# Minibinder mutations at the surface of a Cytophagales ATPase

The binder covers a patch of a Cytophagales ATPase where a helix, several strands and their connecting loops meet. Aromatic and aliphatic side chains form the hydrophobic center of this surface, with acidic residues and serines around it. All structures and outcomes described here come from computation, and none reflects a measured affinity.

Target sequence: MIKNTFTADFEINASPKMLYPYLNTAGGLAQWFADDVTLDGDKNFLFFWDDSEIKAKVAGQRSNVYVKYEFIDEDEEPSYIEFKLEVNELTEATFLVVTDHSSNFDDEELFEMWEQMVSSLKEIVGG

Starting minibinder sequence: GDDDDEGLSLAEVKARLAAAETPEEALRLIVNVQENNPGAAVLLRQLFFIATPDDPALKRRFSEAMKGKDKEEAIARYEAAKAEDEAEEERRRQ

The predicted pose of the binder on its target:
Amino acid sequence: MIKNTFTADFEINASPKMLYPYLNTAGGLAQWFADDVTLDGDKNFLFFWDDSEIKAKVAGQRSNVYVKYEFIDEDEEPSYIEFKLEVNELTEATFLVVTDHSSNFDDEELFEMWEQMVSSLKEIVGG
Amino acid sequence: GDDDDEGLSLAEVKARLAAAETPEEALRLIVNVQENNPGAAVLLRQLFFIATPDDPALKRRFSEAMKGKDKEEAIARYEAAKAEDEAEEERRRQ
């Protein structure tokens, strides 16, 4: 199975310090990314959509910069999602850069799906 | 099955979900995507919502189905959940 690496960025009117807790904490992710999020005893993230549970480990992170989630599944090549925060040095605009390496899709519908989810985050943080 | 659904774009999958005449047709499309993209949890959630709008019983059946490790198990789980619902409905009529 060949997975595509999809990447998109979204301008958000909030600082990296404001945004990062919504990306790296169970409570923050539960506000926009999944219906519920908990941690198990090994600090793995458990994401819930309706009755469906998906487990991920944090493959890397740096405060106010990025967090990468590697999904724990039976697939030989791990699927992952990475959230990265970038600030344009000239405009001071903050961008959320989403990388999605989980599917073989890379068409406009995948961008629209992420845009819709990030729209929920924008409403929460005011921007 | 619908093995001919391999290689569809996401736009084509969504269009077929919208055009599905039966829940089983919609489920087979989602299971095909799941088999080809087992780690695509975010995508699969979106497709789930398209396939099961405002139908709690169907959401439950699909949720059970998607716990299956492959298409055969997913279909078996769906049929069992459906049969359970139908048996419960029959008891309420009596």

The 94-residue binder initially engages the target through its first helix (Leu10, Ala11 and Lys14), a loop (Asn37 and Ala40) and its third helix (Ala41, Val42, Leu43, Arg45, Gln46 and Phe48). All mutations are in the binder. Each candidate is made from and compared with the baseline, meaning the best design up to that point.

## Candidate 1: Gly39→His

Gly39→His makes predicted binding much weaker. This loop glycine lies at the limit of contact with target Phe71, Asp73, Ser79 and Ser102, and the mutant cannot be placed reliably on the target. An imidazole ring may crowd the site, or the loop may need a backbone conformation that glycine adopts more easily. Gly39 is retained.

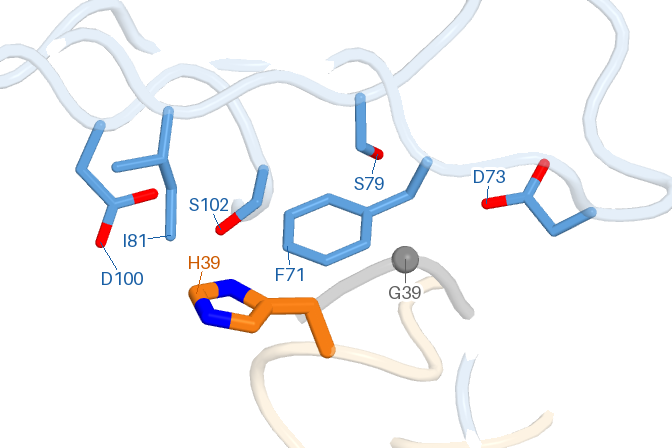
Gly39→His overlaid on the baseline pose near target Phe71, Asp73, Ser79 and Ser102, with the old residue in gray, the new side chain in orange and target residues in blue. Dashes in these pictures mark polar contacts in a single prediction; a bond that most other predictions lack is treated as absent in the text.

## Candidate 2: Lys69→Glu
•••••
== WORK TO COMPLETE ==
Which lines in the data above contain "mutations"? Show each one.

== TASK ANSWER ==
# Minibinder mutations at the surface of a Cytophagales ATPase
The 94-residue binder initially engages the target through its first helix (Leu10, Ala11 and Lys14), a loop (Asn37 and Ala40) and its third helix (Ala41, Val42, Leu43, Arg45, Gln46 and Phe48). All mutations are in the binder. Each candidate is made from and compared with the baseline, meaning the best design up to that point.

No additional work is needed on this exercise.